Blackstone’s Profit Falls 12%, but Beats Expectations

Stephen Schwarzman, chief of the Blackstone Group. Peter Foley/Bloomberg NewsStephen Schwarzman, chief of the Blackstone Group.

7:30 p.m. | Updated

In a year when the private equity industry took a political licking, the Blackstone Group is feeling the effects of a weak deal-making climate.

The firm, headed by Stephen A. Schwarzman, reported adjusted profit of $450 million for the fourth quarter of 2011 on Thursday, down 12 percent from the period a year earlier. Those results beat analyst expectations of $441.7 million in adjusted profit.

Blackstone reports its profit using a nonstandard metric called economic net income, which excludes charges related to the company’s 2007 initial public offering. On the basis of generally accepted accounting principles, the firm reported a loss of $123 million in the fourth quarter, compared with an $11 million loss a year earlier.

Blackstone’s total assets under management jumped 30 percent, to $166.2 billion, in 2011, and its annual adjusted profit fell slightly, to $1.39 billion, from $1.42 billion in 2010. On the basis of generally accepted accounting, the firm reported a loss of $269 million for the year.

“Despite volatile markets and struggling economies, Blackstone had strong performance in 2011,” Mr. Schwarzman said in a statement. “Our investors view us as a critical partner, helping them protect and grow their capital.”
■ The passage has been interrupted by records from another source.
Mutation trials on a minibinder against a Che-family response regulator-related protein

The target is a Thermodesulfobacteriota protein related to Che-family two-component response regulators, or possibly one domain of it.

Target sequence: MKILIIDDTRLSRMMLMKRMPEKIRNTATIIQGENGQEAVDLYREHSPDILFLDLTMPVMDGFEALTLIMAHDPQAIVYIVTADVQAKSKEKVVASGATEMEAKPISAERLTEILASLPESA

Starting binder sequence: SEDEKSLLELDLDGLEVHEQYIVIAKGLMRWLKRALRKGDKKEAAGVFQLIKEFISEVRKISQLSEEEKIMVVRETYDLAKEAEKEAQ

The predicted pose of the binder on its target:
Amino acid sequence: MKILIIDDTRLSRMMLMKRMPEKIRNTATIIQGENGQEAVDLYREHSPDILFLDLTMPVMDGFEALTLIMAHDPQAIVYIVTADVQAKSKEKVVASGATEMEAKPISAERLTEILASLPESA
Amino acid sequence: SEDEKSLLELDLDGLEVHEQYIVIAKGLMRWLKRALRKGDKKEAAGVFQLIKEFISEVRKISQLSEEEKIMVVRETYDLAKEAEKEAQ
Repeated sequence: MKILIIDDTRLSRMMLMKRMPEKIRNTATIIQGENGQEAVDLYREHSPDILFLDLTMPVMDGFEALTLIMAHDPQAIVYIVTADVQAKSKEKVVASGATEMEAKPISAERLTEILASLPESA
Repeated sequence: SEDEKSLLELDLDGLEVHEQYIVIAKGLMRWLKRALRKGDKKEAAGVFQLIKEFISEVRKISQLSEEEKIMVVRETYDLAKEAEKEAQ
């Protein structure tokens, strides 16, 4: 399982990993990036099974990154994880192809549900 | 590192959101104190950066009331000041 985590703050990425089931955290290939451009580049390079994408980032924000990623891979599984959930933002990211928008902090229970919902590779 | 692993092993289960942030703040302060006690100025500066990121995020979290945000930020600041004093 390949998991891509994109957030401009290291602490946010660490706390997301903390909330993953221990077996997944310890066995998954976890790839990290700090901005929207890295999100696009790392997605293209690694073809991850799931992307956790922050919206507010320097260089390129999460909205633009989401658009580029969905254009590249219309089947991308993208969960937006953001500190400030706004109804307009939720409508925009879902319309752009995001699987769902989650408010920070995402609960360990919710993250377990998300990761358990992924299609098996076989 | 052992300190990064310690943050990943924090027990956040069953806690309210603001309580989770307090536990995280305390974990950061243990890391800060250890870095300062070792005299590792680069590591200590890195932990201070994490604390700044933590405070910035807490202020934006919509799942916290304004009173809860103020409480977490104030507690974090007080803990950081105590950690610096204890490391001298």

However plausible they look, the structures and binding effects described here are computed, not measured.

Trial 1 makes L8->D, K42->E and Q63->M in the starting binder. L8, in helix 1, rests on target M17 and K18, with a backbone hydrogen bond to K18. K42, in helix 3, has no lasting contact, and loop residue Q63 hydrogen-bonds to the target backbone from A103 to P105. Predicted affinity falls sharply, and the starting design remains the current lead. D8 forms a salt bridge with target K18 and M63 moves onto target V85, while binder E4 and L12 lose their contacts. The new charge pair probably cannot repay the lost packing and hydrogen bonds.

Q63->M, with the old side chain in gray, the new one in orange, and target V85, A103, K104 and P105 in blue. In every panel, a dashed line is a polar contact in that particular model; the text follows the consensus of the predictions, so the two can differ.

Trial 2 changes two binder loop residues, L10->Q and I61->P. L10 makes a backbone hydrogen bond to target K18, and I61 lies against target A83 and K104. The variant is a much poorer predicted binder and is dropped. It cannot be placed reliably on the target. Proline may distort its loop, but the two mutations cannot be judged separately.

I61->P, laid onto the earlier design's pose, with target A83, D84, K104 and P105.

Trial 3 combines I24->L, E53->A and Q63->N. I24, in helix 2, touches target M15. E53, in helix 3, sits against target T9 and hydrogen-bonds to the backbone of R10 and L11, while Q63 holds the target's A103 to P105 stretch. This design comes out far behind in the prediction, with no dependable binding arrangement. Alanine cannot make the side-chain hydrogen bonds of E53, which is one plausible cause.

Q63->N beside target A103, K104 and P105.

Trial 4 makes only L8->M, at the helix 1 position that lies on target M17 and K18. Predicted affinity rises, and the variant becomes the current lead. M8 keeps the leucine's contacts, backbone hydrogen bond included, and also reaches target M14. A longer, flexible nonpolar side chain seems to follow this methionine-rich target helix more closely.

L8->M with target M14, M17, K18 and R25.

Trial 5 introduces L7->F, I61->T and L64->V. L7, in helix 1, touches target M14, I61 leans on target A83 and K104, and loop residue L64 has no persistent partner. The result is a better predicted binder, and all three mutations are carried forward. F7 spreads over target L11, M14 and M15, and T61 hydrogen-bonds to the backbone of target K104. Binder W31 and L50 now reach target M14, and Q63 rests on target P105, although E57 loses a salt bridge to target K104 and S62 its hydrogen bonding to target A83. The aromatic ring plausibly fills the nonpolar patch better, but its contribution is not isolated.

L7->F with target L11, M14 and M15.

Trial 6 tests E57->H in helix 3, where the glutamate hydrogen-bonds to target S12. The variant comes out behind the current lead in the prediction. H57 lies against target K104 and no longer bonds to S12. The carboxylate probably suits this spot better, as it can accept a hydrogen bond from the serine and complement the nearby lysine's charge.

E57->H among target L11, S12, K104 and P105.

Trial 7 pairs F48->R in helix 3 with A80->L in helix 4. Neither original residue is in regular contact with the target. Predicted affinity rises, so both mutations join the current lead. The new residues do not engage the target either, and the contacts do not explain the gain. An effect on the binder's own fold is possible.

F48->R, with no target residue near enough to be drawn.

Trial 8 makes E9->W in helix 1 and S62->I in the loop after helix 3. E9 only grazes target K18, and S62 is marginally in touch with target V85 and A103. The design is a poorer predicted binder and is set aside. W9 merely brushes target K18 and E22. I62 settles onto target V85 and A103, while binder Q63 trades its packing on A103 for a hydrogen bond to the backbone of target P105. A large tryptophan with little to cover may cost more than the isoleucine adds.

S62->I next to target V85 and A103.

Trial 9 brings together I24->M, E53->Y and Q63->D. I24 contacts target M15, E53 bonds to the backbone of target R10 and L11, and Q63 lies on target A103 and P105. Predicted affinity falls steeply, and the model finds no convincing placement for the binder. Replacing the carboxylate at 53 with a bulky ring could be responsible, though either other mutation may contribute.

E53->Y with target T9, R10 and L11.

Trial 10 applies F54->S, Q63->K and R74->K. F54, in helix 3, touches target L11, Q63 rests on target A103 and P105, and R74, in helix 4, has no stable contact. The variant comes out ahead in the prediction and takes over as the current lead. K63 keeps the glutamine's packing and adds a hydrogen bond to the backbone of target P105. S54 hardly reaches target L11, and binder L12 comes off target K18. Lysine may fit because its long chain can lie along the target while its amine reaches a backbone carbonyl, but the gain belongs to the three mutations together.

Many private equity firms struggled in 2011, as a weak financial sector made buyouts harder to finance and execute, and lower performance fees hampered profitability. Blackstone’s private equity group felt particular pressure in 2011, recording $578.8 million in revenue for the year, 30 percent lower than in 2010.

With the deal-making slowdown, several of Blackstone’s lesser-known divisions have picked up some of the slack. The firm’s real estate group had full-year revenue of $1.6 billion, up 60 percent from the $1 billion it posted in 2010. But its hedge fund solutions, credit businesses and financial advisory businesses all reported revenue declines for the year.

Blackstone could make big deals in 2012. The firm’s funds had $32.9 billion in uninvested capital, known as dry powder, at the end of 2011. Roughly half of that capital is held by the firm’s private equity division.